Top > Writing > 「夢の続き 明日の風」




■SCENE-18:『OVER DRIVE』


 2010年5月2日、泉坂ホール――
 快晴の中、北大路さつきが階段を上がると、ホール前の広場には既に多くの人がごった返していた。
「おっす、美鈴ー!美鈴〜?」
 人混みの外れで、いつもの澄まし顔でMP3プレイヤーで音楽を聴いている美鈴の姿があった。しかし、呼びかけてみるも音楽に気を取られているのか、こちらに気付かない。

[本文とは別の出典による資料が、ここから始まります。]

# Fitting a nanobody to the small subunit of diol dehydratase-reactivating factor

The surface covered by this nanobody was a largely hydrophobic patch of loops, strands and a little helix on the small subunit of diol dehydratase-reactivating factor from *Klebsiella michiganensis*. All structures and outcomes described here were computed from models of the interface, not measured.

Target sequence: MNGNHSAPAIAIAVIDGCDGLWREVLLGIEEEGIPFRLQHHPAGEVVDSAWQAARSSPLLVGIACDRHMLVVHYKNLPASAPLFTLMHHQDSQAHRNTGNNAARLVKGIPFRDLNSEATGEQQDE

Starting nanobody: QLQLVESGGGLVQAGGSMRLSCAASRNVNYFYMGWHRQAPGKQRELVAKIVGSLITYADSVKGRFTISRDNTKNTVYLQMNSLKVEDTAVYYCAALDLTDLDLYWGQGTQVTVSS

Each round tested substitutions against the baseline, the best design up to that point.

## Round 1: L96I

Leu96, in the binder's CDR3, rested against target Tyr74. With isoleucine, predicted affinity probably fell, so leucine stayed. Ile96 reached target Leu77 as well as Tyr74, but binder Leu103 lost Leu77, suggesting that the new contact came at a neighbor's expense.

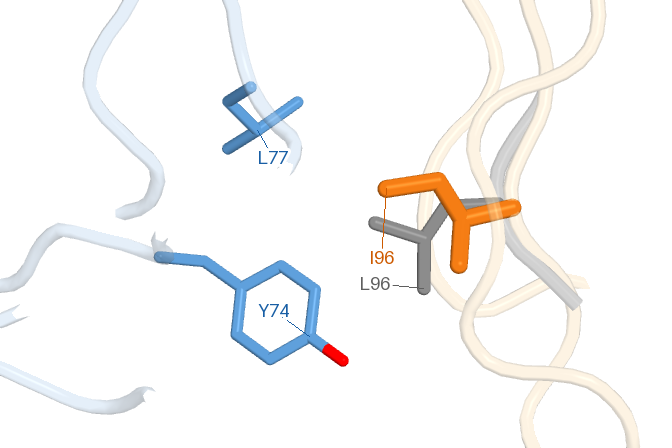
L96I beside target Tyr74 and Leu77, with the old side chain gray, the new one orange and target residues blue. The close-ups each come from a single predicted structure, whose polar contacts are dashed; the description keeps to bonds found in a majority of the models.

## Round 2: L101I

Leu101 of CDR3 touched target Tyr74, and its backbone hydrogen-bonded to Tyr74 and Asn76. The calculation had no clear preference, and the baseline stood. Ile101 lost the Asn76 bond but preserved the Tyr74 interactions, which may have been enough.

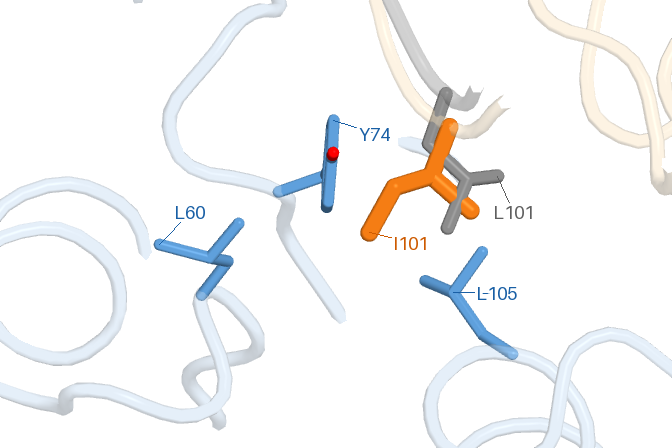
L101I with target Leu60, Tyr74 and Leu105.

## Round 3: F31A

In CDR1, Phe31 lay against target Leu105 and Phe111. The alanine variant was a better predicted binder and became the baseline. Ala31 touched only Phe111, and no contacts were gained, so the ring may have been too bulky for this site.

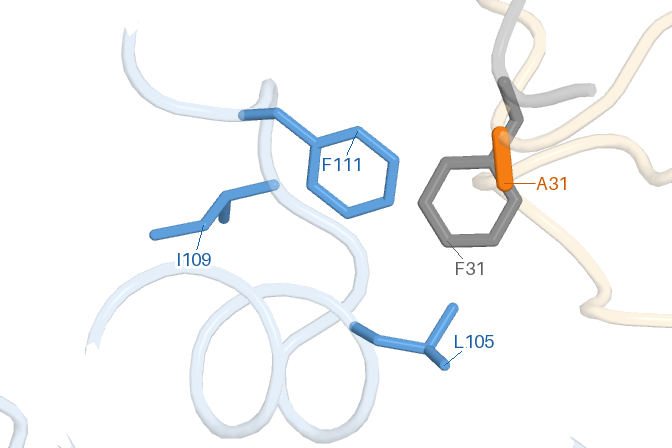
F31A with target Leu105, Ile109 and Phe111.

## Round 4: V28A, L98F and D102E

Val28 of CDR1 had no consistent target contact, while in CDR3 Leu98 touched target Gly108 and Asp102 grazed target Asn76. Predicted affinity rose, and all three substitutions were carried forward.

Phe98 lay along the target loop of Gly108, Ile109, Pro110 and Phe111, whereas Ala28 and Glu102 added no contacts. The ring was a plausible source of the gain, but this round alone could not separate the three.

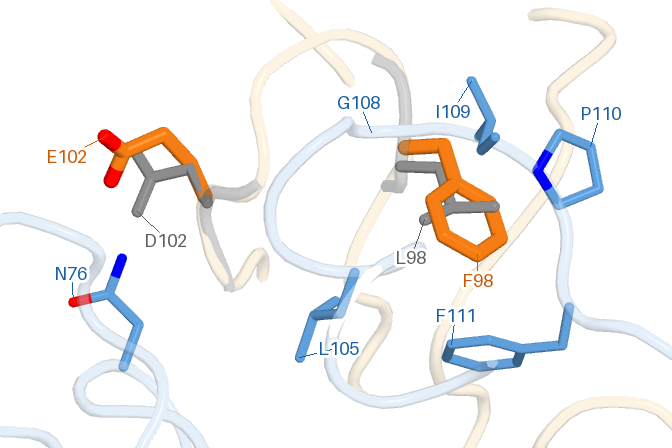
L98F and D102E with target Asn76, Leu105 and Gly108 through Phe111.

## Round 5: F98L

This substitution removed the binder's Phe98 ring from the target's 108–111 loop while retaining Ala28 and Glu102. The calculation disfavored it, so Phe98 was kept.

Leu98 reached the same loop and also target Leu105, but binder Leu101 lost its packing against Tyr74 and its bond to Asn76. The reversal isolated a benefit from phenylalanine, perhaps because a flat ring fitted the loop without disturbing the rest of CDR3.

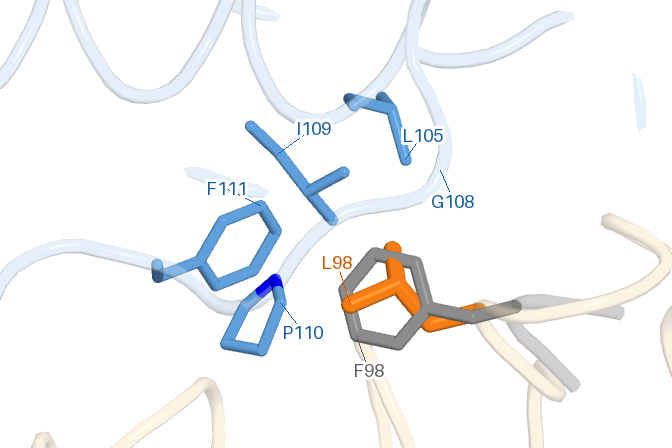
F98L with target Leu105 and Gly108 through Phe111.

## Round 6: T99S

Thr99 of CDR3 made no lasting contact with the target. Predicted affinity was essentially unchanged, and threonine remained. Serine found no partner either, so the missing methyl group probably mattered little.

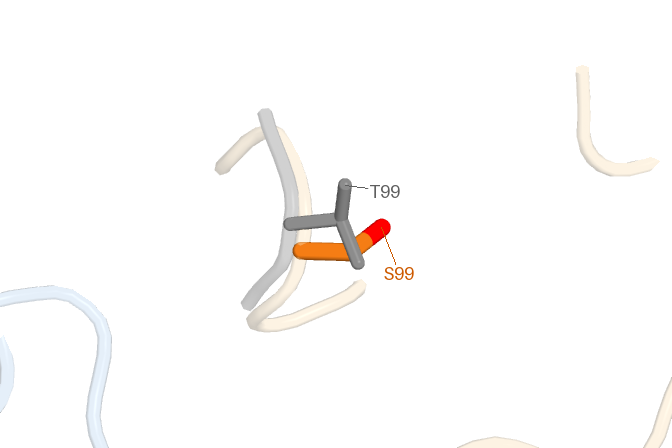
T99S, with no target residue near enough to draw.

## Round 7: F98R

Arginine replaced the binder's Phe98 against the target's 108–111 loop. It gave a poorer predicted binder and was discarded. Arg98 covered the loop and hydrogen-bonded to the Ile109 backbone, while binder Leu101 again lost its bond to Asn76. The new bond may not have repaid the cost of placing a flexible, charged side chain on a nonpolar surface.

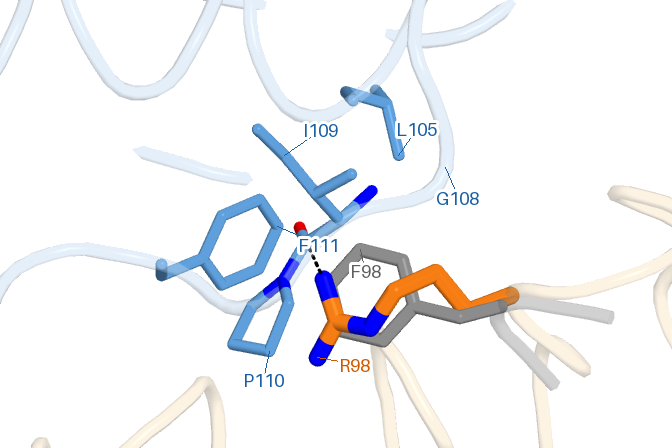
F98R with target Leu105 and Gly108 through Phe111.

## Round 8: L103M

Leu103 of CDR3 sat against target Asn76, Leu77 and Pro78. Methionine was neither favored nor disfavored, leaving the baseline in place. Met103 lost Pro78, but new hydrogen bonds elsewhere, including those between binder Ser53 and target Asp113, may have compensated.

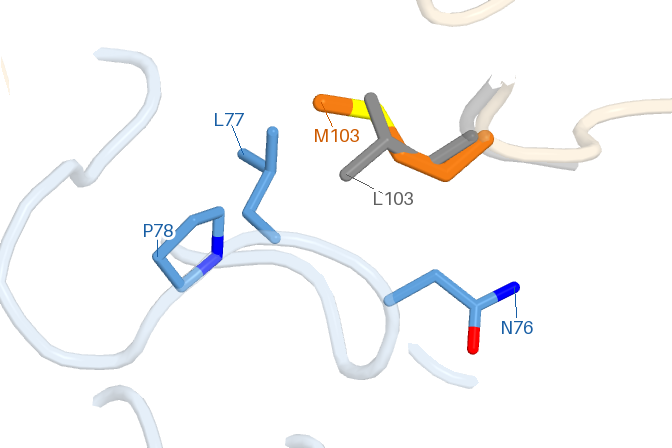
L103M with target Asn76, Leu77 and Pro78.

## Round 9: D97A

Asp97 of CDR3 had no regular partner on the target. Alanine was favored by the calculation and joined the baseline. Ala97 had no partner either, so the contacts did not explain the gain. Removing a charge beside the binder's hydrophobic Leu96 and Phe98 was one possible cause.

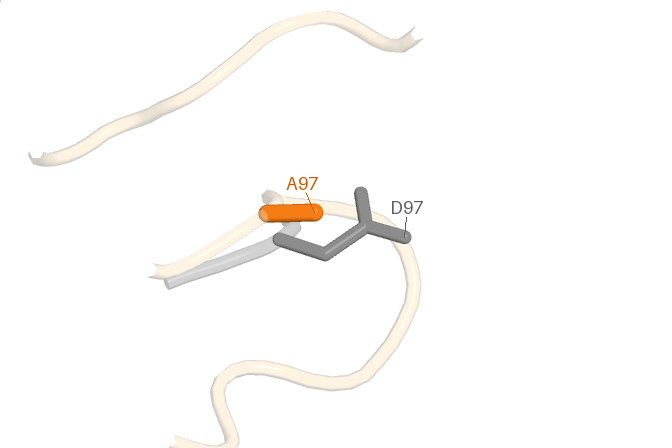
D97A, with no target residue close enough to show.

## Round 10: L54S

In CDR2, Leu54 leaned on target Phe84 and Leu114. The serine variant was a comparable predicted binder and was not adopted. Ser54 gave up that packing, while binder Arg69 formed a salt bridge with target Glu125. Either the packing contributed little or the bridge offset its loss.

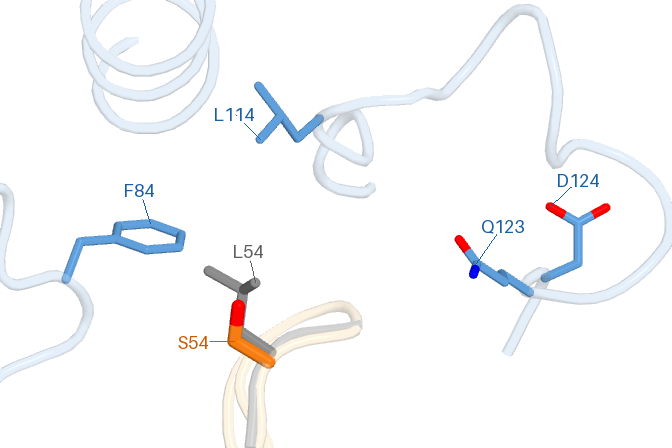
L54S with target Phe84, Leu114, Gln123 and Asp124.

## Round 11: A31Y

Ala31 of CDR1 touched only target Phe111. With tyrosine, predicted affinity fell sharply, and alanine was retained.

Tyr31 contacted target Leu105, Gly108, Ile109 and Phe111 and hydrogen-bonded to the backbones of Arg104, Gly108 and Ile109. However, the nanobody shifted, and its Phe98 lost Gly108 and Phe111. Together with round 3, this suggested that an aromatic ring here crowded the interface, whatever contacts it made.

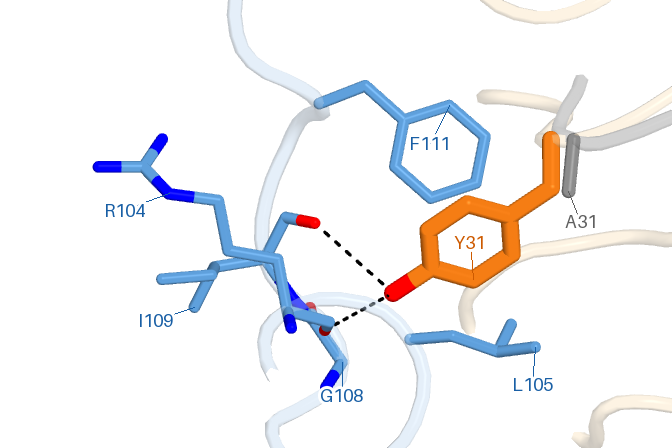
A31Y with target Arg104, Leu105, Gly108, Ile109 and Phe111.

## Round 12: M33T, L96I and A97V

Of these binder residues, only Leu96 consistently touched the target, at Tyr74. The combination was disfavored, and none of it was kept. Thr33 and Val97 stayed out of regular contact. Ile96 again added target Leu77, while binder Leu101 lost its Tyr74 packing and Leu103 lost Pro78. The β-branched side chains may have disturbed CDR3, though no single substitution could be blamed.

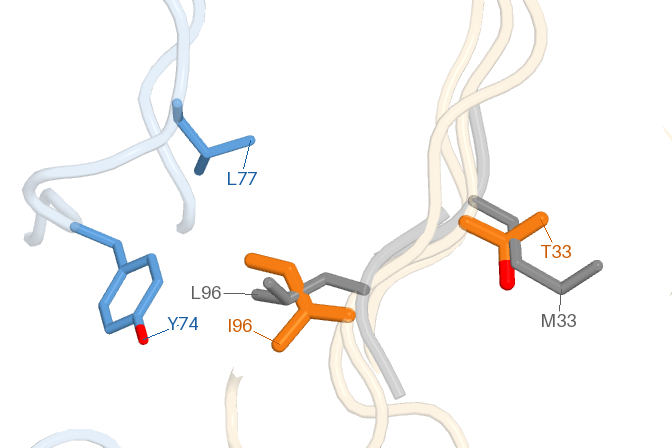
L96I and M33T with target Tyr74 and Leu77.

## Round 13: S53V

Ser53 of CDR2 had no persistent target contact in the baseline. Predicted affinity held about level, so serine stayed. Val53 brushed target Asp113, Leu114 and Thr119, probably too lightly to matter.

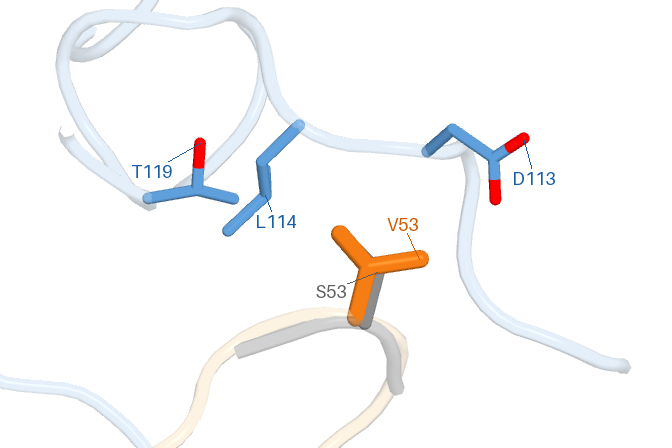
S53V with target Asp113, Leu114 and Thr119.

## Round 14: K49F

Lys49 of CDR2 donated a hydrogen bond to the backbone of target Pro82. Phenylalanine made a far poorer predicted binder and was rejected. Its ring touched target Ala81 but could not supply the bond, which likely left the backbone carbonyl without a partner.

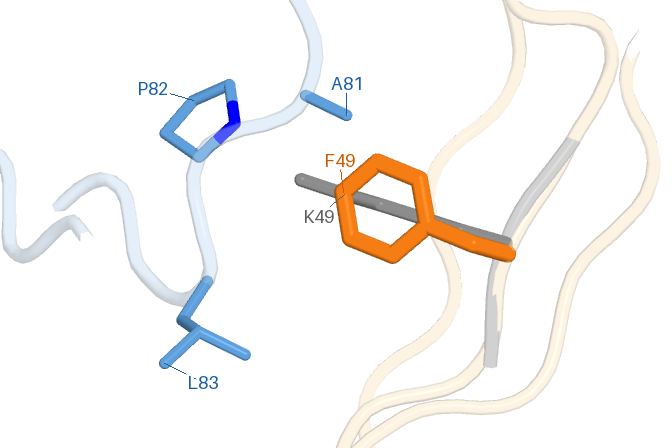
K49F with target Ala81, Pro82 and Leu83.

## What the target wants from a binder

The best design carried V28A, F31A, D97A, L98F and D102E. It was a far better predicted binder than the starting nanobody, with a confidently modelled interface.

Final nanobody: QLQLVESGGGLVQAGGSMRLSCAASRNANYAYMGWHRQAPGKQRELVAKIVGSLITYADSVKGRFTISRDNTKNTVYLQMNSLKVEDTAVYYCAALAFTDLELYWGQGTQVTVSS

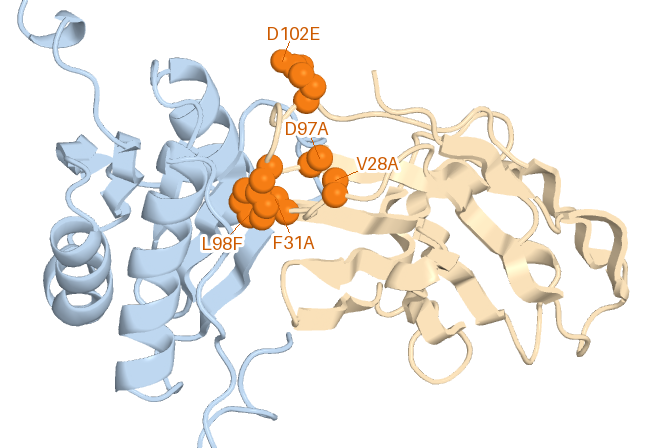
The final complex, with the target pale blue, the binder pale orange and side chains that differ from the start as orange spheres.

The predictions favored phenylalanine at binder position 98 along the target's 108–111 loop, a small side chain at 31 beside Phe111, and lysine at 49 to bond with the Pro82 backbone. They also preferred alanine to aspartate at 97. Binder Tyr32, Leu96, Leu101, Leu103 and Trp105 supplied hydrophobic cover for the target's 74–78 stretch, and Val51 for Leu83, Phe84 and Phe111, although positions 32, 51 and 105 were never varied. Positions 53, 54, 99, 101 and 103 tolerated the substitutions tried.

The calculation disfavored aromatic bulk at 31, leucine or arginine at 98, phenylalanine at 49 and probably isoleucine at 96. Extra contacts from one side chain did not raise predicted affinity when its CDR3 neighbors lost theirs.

 そうか、とばかりにさつきの顔がニヤリと“悪い顔”に豹変すると、彼女は美鈴に気付かれぬ様後ろからそーっとそーっと忍び寄る。
「オッスー!!元気してたぁッ?!」
「……ッ!?」
 背後から両肩を叩かれて左方から何者かの顔がニョキっと出てきた。美鈴が抱いた感情は驚き以外の何物でもない。一瞬たじろぐ美鈴だが、相手が相手だけにすぐにいつものクールな彼女に戻る。
「……なんだ、センパイか。脅かさないで下さいよ。」
「第一声がそれか!」
 イヤホンを外して諌める美鈴にさつきのツッコミが早速浴びせられた。
「あと、声がデカイっす。」
「あのねぇ…、アタシはちゃあ〜んと呼びかけたわよ!それに反応しなかったのは誰?」
 “デカイ声”が収まる事はなく指を差しながら怒るさつきに、若干狐につままれた様な表情で両手に持っていたイヤホンを見直すと、美鈴は深々と頭を垂れる。
「……失敬しました。」
「ウムウム。よろしい。」
 腕組みをしながらさつきもその謝罪を受け取った。
「直で来たんですか?」
「ううん、昨日の内に一旦実家帰ってきたわよ。」
「今年は連休がいい感じに続いてよかったですよね。」
「まぁアタシは明日には帰らなきゃいけないんだけど。でも土曜と重なってたりしたら帰れなかったかもしれないわね。休み貰えたのも突然だったし。」
「アタシも今日は仕事の一環ではあるんですけどね。」
「ああ、そういえばアンタさー、上京してたんだっけ?」
「ええ、4月から。こーゆー仕事してるとどうしてもこっちで仕事増えるもんで。まだ段ボールとか片付いてないんですよ〜。」
「ウッチーもだっけ?」
「ええ。本人は関西に居たかったみたいなんですけど、出版社は東京ですし、〆切りの為に新幹線で運ぶのも嫌になったみたいで。」
「…そりゃ自分が悪いんじゃん。他に東城さんが来るんだっけ?」
「ええ、なんかミナミトさんって方も一緒だと聞いてますけど。」
「南戸?ああ、それ真中の幼馴染よ。南戸唯ちゃんって言うの。…ってアレ?アンタ会った事なかったっけ?」
「無いですよ。」
「名前も聞いた事ないっけ?唯ちゃん。」
「えーっ…??ミナミト…?ユイ…?ユイ………!あっ!そういえばあたしが1年の時の合宿の帰りに…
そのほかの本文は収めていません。